▶ _Task directions_
Give only the number of lines in the following entries where "complex" appears.

(Data excerpts)
+++

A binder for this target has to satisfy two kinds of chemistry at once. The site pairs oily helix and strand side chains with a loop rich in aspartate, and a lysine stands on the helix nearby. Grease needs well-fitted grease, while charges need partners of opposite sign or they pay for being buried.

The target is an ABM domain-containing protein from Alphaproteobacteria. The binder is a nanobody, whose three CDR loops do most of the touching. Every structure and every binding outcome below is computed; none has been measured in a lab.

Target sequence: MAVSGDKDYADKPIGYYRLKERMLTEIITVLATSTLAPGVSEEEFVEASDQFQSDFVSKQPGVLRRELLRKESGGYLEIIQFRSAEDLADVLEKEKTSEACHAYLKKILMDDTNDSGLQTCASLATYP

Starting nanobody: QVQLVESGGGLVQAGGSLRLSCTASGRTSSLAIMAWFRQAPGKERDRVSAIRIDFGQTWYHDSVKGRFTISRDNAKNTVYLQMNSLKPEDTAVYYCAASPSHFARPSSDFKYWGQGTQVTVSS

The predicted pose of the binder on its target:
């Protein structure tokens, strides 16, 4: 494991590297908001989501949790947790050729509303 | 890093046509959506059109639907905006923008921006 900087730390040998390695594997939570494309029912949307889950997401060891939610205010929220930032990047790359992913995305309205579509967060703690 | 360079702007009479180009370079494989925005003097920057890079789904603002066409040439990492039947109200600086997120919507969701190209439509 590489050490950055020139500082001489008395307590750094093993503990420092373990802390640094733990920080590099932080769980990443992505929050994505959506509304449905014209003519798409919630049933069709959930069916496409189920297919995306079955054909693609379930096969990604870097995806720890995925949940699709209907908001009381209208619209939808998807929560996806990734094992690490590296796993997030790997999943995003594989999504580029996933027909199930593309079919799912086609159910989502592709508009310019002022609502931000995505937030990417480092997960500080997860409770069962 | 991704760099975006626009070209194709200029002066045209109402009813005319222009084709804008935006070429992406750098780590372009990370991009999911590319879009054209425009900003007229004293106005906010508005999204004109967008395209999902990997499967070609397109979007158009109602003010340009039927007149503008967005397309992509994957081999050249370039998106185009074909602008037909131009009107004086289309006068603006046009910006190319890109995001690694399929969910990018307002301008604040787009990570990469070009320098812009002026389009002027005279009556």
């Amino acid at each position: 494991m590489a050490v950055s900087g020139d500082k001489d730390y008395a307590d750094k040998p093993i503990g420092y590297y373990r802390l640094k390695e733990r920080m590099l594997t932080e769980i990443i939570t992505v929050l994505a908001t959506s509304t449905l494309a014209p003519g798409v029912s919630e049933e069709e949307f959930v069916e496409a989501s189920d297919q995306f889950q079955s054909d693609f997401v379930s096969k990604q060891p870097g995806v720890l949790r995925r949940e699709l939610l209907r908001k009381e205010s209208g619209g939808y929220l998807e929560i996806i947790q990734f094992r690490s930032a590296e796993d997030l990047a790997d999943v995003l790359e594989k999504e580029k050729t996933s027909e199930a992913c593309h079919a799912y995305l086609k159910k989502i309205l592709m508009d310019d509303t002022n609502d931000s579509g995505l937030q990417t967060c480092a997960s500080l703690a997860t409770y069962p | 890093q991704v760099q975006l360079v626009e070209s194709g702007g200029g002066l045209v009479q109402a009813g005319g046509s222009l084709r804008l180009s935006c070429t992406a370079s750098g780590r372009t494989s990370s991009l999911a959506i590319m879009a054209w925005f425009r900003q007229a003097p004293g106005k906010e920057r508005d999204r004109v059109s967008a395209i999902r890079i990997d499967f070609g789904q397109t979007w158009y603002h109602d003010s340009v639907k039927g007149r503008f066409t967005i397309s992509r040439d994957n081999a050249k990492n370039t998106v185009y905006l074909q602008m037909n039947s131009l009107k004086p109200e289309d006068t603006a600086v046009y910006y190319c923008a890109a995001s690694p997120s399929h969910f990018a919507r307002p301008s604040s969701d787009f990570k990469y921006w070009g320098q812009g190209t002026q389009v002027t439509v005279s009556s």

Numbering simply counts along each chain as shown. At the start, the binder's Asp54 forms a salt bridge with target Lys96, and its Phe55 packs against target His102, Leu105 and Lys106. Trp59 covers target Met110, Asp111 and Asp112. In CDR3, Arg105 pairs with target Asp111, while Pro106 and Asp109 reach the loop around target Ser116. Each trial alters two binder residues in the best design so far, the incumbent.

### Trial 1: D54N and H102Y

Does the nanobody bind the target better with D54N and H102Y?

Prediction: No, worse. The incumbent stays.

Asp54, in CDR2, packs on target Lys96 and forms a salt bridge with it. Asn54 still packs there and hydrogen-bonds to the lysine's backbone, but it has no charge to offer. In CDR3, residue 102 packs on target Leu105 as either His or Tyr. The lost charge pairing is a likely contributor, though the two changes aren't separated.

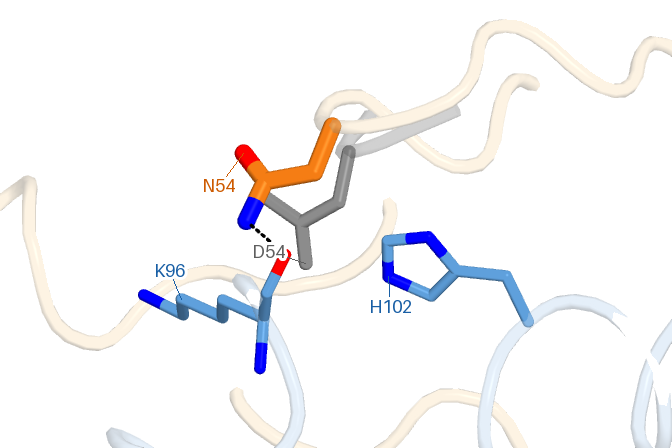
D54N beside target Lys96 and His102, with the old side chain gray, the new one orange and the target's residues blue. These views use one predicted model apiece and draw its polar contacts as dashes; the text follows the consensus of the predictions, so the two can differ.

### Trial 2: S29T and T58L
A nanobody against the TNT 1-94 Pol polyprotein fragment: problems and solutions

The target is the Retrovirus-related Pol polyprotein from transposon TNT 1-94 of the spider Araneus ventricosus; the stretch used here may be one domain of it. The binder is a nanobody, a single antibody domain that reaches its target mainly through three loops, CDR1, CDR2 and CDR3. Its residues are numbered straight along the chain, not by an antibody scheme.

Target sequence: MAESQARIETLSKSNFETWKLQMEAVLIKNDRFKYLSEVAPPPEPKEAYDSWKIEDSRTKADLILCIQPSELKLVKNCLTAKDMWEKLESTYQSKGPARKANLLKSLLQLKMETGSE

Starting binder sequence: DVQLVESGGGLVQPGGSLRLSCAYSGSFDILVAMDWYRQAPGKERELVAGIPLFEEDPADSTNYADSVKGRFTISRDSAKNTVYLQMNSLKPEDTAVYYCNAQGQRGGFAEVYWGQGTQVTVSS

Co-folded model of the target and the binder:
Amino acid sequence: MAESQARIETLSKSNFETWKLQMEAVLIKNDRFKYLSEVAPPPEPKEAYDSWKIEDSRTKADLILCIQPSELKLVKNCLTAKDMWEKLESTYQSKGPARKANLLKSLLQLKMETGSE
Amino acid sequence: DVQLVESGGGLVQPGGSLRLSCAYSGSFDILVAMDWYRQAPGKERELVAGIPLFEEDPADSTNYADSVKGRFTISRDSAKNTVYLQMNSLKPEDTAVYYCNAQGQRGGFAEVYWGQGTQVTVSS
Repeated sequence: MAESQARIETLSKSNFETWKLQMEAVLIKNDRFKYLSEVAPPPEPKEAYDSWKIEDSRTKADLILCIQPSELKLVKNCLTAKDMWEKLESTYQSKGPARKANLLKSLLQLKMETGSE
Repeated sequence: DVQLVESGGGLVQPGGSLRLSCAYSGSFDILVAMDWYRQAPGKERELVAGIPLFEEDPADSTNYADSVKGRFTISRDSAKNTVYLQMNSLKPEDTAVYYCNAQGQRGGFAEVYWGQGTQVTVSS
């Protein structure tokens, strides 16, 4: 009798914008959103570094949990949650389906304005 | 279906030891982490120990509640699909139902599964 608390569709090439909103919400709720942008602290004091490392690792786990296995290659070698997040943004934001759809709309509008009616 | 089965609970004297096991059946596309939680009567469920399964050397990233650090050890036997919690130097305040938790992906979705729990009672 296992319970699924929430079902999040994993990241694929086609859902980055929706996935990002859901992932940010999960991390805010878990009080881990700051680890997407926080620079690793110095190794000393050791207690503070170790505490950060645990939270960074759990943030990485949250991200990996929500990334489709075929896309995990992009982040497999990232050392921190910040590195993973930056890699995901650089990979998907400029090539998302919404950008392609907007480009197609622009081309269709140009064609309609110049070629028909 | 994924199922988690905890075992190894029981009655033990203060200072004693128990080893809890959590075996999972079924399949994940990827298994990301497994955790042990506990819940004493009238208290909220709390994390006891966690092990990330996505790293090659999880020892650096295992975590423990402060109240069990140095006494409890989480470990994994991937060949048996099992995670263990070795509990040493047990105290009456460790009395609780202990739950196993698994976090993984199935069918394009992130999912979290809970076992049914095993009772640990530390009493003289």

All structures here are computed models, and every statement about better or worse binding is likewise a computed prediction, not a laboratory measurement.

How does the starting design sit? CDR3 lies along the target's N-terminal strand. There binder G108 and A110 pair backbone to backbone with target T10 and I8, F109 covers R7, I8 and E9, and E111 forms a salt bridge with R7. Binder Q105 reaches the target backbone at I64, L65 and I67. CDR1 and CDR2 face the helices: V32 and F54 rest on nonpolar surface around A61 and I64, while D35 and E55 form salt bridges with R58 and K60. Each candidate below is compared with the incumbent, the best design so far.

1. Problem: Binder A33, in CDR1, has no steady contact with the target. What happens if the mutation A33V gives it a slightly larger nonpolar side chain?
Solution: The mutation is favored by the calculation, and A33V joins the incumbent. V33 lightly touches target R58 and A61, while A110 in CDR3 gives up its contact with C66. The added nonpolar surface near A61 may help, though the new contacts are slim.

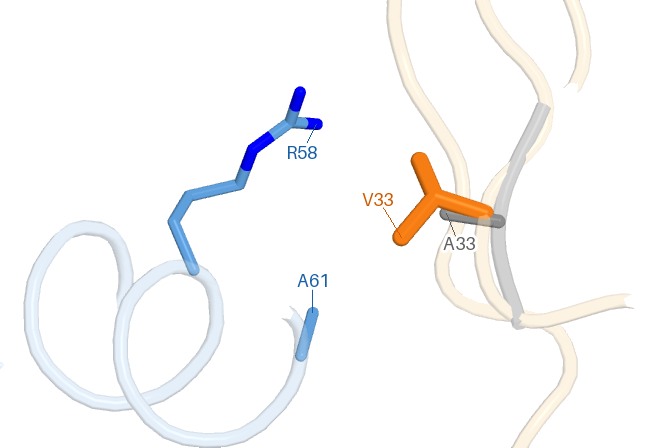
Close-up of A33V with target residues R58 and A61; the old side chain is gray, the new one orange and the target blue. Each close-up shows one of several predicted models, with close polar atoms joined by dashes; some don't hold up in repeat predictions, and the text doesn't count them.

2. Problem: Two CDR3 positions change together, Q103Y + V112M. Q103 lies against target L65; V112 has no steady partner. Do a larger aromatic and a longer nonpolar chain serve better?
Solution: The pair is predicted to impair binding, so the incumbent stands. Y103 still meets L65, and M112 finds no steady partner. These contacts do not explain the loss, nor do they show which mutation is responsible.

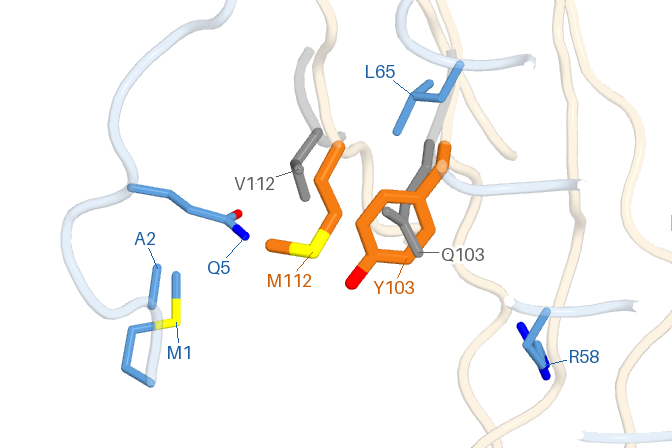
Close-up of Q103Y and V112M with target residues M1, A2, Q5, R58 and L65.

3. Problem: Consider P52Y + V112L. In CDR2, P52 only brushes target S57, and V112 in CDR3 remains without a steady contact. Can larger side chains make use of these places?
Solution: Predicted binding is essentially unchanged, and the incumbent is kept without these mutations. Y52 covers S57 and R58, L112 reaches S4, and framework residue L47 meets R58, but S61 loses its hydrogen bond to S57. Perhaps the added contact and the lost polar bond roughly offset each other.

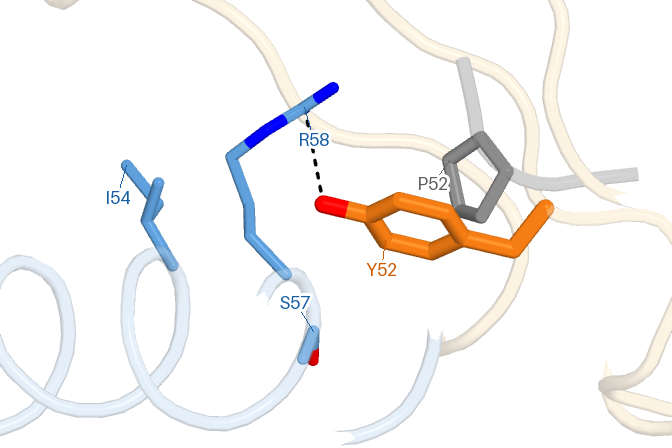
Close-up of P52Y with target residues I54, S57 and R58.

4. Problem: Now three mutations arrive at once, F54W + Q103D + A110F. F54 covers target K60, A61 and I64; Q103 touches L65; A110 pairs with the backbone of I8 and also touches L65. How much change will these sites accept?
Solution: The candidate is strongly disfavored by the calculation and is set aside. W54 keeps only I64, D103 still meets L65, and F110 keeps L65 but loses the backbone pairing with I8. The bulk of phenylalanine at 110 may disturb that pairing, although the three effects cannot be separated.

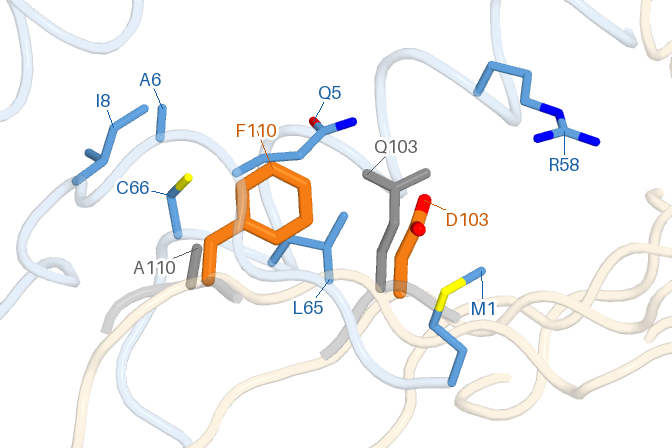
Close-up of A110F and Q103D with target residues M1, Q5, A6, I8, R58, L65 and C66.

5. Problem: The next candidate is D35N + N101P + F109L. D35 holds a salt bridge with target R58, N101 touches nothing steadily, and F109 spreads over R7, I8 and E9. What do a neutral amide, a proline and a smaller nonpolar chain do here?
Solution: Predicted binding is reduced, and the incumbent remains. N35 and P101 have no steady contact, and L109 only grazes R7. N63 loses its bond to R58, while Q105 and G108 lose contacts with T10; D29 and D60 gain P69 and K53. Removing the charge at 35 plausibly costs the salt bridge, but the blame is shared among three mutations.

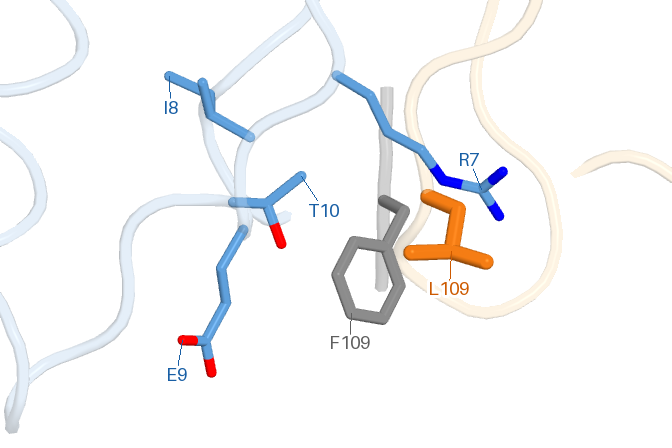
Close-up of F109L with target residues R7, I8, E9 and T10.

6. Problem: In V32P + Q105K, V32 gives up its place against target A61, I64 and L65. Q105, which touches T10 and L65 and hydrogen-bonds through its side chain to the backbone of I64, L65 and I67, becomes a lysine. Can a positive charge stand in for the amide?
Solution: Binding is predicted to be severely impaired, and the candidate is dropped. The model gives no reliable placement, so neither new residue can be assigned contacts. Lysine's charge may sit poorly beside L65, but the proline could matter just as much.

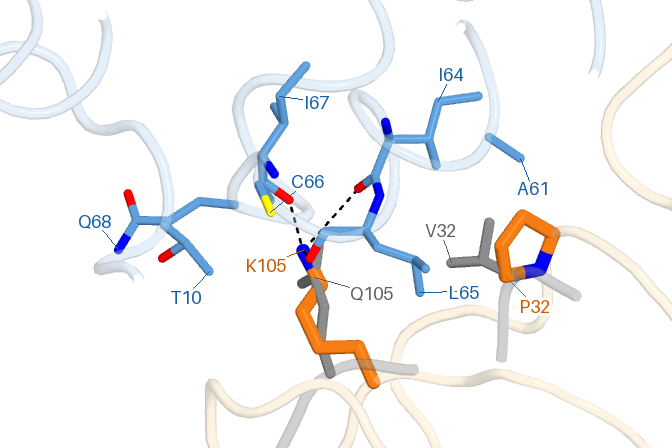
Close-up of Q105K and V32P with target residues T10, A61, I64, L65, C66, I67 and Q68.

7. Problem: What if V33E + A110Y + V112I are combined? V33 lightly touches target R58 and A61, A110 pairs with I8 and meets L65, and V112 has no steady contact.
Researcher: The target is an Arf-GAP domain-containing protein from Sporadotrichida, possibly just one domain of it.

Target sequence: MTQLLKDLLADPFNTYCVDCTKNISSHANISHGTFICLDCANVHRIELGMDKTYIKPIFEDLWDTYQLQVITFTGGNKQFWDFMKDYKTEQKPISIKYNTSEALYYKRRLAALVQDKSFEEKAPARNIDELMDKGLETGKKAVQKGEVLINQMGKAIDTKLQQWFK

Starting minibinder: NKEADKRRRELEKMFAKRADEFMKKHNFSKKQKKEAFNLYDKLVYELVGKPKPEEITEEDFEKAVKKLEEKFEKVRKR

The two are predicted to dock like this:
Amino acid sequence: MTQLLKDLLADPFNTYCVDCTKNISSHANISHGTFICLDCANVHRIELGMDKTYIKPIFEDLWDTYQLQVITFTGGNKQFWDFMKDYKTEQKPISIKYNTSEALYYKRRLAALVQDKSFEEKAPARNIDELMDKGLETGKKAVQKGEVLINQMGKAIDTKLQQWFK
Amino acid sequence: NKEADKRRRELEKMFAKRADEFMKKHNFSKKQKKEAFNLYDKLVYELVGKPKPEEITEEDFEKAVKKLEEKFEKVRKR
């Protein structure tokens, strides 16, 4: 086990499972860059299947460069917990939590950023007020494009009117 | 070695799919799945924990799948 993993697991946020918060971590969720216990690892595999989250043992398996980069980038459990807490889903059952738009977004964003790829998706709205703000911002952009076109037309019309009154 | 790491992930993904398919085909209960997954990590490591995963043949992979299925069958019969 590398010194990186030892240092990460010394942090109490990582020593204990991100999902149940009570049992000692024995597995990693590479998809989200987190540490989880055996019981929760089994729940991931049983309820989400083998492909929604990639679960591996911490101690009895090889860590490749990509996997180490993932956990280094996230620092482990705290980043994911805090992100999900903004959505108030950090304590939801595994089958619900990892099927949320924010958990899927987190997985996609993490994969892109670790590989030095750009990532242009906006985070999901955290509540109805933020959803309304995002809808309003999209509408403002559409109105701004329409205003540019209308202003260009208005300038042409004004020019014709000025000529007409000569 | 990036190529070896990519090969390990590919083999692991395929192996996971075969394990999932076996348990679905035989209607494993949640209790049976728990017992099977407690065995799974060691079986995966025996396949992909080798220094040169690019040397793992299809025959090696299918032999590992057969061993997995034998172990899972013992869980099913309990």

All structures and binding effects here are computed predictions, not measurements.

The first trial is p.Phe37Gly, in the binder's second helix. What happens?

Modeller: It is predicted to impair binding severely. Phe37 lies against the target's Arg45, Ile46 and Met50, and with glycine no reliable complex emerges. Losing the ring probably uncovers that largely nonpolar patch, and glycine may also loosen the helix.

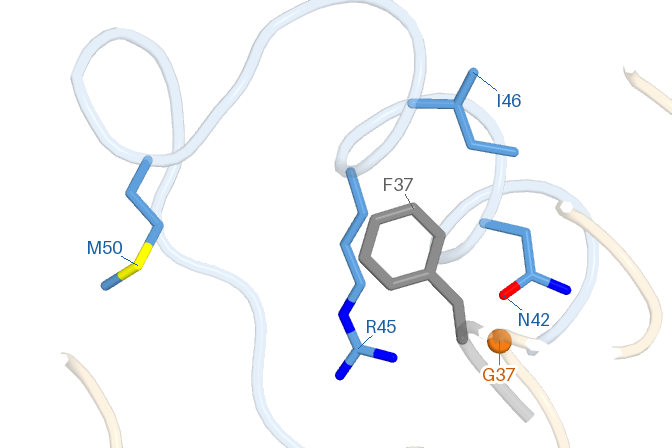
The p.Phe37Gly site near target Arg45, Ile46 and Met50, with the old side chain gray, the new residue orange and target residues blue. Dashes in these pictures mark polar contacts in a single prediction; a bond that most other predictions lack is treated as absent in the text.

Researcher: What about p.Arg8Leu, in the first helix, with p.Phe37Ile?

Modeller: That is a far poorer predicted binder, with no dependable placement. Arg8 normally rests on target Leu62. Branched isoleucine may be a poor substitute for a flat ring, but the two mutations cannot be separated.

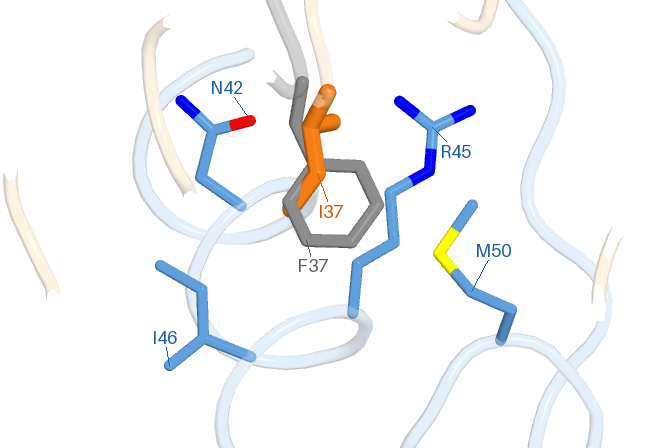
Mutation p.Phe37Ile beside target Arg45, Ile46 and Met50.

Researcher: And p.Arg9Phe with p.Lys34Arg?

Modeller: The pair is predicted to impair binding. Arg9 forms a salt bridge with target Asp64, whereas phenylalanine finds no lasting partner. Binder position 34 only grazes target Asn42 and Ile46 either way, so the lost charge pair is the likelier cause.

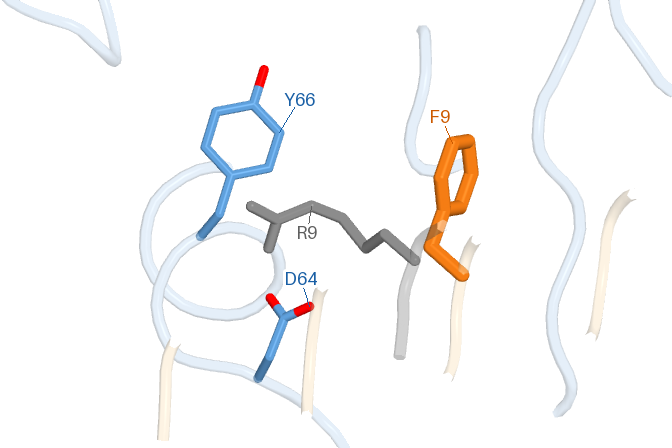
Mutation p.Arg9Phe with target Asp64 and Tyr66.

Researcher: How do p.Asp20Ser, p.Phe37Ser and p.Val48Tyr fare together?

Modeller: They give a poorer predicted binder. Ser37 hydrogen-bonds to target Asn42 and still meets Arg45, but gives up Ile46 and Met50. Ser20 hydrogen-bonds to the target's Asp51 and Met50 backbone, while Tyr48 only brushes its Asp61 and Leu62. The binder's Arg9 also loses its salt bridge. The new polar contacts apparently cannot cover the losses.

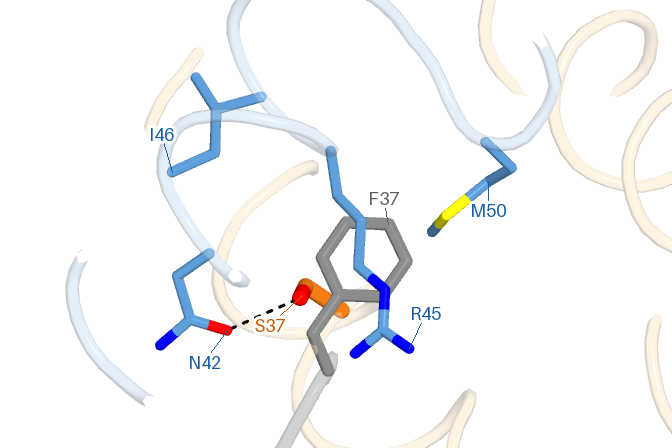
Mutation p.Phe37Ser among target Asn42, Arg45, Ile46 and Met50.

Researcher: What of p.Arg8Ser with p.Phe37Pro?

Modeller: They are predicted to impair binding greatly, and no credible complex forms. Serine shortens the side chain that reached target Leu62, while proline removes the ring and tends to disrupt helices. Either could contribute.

+++

▶ _Output below_
2